Reframing Biological Potency In SBRT: A Damage–Commitment Index Framework Incorporating Sublethal Damage Repair Saturation and Immune Effects.
Abstract
Purpose
Ablative hypofractionated radiotherapy(AHRT), including stereotactic body radiotherapy(SBRT) and stereotactic radiosurgery(SRS), achieves tumor control that is not reliably predicted by Linear–Quadratic (LQ) model. Clinical observations of failure of BED equivalence, linear high-dose survival tails, delayed tumor regression, and strong fraction-size dependence, indicate a fundamental shift at high dose per fraction. This work develops a unified mechanistic framework to explain this transition and provide a biologically interpretable alternative to extrapolative LQ model.
Methods
A damage–commitment index(DCI) model is formulated in which radiation dose induces a reparable sublethal damage(SLD) reservoir followed by delayed lethal commitment.

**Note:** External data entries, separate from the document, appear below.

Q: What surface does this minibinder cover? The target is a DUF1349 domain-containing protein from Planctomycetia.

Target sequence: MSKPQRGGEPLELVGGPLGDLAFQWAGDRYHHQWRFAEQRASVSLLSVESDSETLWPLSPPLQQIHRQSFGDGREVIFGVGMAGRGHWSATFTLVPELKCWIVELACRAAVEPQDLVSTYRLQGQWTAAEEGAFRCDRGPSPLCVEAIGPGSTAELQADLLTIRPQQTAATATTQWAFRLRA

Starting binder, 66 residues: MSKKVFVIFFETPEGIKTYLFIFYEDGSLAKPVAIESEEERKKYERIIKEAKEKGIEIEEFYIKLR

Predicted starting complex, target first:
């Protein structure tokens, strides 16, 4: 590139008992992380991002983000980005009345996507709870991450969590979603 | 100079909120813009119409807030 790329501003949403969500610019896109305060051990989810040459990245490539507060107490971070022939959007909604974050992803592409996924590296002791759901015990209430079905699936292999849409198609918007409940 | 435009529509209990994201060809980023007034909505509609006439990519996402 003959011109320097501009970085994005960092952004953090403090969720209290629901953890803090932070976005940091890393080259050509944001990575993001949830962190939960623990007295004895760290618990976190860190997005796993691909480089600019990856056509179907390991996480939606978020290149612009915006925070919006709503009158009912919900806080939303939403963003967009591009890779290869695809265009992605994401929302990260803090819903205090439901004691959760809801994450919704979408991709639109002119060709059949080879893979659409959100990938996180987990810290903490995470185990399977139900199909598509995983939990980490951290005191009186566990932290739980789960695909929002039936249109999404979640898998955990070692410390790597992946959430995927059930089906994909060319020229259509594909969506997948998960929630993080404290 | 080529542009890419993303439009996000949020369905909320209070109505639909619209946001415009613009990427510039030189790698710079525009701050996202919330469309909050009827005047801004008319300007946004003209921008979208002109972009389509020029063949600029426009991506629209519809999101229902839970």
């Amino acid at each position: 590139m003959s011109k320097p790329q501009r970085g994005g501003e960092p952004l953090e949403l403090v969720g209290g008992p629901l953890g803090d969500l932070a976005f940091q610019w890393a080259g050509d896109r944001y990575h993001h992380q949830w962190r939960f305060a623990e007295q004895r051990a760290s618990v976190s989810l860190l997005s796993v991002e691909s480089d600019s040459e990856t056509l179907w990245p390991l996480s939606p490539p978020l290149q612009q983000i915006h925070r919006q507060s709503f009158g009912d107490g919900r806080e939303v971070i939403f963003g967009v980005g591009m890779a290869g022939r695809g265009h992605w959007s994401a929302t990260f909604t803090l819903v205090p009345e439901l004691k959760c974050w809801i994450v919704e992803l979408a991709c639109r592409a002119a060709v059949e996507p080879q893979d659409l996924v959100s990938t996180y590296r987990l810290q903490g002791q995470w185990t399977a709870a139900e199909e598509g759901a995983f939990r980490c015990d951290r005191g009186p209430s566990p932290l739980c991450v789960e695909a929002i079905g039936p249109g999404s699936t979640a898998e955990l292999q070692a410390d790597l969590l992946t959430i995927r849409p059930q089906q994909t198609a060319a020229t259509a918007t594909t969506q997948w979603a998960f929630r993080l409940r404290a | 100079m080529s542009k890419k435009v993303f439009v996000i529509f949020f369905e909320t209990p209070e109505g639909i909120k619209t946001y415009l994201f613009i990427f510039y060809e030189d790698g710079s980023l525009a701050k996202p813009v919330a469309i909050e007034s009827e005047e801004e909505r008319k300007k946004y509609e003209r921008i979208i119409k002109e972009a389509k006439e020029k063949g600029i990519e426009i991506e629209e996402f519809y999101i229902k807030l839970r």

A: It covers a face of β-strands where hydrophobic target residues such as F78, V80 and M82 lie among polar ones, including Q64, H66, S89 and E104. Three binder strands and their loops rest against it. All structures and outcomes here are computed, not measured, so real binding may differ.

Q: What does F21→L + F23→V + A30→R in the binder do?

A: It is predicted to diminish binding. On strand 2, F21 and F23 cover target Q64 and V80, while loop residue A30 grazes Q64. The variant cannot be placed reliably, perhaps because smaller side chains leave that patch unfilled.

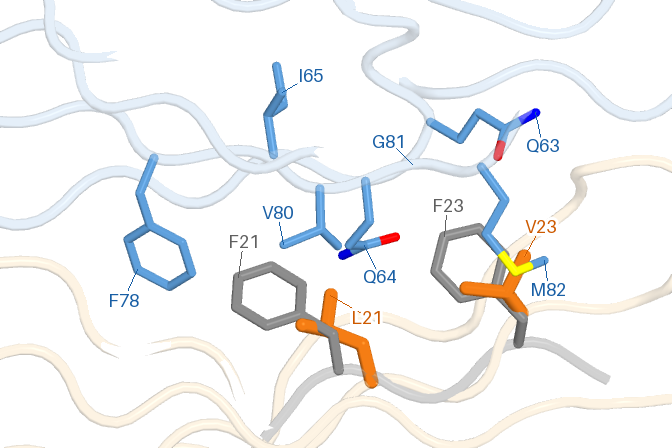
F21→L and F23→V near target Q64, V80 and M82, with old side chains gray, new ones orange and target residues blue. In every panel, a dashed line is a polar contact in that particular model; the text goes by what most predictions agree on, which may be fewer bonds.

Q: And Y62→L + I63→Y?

Damage induction during delivery is described by dR/dD=ηN(D) (1) where η and N(D) are damage induction efficiency (Gy−1) and number of viable clonogenic cells at dose D(Gy), respectively. Eq.(1) produces quadratic-leading behavior at low dose. Post-irradiation dynamics follow dR/dt=–[µ+λc(D)]R (2) and λc(D)=(λ0D)/(Ds+D) (3) Where µ is intrinsic repair constant, Ds is SLD repair saturation dose, λ0 and are saturating lethal commitment rates at maximum and dose D, respectively. Survival is given by S=exp[–∫ο∞ λc(D)R(t)dt] (4) For SBRT, biological potency is summarized by DCI as DCI=∑i=1n [Di/(Ds+Di)][1+ΥDi/(Di+DI)] (5) where Di is the dose/fraction of ith fraction and DI is the dose/fraction at which immune amplification reaches 50% of its maximum. This formulation incorporates SLD repair saturation and immune amplification. The model is embedded in a hierarchical time-to-event survival framework to analyze heterogeneous SBRT datasets.
Results
The model reproduces classical LQ-like behavior at lower doses(≤5Gy) and exhibits linearity above 10–12Gy. For lung SBRT regimens of 3×18Gy versus 5×10Gy(≅BED), DCI differed by 35–40%, consistent with reported 10–15% differences in local control. Immune-mediated clearance shortened predicted tumor regression times by 25%.
Conclusion
AHRT operates in a commitment-dominated regime beyond classical fractionation theory. The framework explains LQ model failure and provides a radiobiological-grounded tool for SBRT/SRS optimization.